America's 10 worst prisons: the plate collection

 

Every year the Eastern State Penitentiary (ESP) in Philadelphia invites artists to submit proposals for installations within its prison walls. Those chosen are given a grant to complete their work, plus a stipend. Originally planned to run for a year, the exhibition was extended to a year and a half. I requested that my installation be in the gift shop so that viewers might temporarily confuse the plates with actual souvenirs.

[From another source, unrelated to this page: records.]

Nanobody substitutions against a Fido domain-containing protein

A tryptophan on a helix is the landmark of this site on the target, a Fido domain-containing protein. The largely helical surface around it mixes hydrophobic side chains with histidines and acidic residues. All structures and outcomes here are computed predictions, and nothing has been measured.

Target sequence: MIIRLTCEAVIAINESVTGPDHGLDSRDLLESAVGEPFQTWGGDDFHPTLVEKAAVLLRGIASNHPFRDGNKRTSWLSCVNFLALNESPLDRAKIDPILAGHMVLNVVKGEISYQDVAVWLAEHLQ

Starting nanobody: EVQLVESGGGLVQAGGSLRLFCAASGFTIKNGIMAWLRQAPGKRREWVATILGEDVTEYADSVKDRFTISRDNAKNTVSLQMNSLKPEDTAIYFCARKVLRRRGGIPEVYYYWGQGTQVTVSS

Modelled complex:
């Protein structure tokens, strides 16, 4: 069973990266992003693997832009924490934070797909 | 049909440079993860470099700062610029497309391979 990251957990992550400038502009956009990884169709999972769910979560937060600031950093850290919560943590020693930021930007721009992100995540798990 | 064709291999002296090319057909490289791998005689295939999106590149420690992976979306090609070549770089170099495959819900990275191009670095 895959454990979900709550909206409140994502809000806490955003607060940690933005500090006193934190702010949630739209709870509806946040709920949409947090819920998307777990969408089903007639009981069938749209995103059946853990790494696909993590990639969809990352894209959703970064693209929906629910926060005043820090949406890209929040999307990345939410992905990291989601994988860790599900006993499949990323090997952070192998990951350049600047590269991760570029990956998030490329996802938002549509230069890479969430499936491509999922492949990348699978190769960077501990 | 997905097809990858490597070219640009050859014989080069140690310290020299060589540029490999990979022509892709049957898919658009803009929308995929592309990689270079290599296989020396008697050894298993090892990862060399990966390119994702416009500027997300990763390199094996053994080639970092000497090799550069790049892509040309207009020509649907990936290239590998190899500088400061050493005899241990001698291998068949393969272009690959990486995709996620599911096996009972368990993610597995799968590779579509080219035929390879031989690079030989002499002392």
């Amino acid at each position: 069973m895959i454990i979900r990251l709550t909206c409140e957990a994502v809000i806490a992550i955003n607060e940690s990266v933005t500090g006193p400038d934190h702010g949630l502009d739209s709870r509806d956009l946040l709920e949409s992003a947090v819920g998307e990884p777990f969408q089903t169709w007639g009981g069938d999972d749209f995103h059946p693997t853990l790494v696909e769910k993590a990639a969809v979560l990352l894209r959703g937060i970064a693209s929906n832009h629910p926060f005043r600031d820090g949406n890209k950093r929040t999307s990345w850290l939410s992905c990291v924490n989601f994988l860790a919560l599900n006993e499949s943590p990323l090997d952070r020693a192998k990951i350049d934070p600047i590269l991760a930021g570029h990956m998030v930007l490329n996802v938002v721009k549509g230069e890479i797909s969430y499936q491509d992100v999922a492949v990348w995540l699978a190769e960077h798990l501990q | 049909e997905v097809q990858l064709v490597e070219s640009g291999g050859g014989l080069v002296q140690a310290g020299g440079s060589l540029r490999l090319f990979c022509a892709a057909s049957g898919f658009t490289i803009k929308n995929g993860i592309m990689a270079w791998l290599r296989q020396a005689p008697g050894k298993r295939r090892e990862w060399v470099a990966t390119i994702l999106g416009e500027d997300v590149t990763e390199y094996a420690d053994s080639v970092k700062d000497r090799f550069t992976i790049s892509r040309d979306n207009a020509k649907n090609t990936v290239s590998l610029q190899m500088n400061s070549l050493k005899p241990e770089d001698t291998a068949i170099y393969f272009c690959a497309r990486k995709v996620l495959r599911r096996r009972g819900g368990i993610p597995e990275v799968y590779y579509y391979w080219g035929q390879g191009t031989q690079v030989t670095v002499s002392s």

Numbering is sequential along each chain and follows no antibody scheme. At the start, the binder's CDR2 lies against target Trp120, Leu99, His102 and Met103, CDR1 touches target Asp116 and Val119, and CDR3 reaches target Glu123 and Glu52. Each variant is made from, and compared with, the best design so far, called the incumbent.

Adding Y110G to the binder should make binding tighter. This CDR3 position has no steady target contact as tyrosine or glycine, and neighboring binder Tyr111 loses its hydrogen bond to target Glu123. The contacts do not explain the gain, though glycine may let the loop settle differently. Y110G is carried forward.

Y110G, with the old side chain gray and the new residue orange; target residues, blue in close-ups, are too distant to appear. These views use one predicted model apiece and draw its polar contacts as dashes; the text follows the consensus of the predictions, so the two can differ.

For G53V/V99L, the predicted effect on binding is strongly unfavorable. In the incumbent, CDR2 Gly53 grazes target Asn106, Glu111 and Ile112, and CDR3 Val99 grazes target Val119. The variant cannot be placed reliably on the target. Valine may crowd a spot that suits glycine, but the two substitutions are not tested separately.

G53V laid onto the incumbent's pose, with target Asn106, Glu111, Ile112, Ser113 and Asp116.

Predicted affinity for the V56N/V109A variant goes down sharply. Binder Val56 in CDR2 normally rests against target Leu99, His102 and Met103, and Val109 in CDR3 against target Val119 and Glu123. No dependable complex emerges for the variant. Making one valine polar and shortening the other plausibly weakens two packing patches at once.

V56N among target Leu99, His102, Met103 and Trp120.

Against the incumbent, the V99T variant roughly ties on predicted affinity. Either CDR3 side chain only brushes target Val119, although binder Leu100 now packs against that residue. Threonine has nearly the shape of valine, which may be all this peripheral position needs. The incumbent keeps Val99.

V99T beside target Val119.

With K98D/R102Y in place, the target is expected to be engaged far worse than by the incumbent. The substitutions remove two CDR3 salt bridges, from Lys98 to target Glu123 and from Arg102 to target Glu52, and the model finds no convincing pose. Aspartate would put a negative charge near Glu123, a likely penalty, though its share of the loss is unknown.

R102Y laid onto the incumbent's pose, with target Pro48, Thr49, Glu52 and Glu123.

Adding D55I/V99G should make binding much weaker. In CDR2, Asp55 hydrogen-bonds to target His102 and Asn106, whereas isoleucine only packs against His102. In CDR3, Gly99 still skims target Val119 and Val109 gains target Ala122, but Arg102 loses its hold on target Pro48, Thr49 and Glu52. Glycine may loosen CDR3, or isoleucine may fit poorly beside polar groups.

My idea for the installation—America's 10 Worst Prisons: The Plate Collection—was to tie the history of solitary confinement at ESP to the present conditions of the American penal system. The inspiration for the project came from seeing a photo of a decorative, ceramic dessert plate, created at the Rihouet Factory in Paris, circa 1838, featuring the facade of ESP.  It was part of a larger collection of souvenir plates showing images of then-popular Philadelphia tourist attractions. Seeing a fortress-like prison, however, at the center of an extravagant dish designed to serve sweets to the privileged class struck me as weird and darkly comical, even if the original intention was to spotlight ESP, a relatively new building and site of a “progressive” development in prison reform—solitary confinement.

I learned that isolating prisoners at ESP was finally discontinued in the early 20th century, by then considered cruel and unusual punishment. In the last 30 years, however, the practice nationwide has grown to unprecedented levels, with a large percentage of prisoners held in super maximum security.

By "serving" today’s most disreputable prisons on antique-style dessert plates, I mean to combine past and present and point to the horrendous prison conditions existing in modern America—a society with the largest incarcerated population of any first-world country.  By maintaining the essential decorative style of the original 19th-century plate while updating the central image of the prison and revising certain border elements (such as replacing the ring of gold leaf with barbed wire), I hope to engage viewers and incite consciousness.

The plates have traveled to I.D.E.A. Space at Colorado College, Colorado Springs, to be part of the exhibition “Incarceration Nation,” on view from October 27 to December 17, 2016.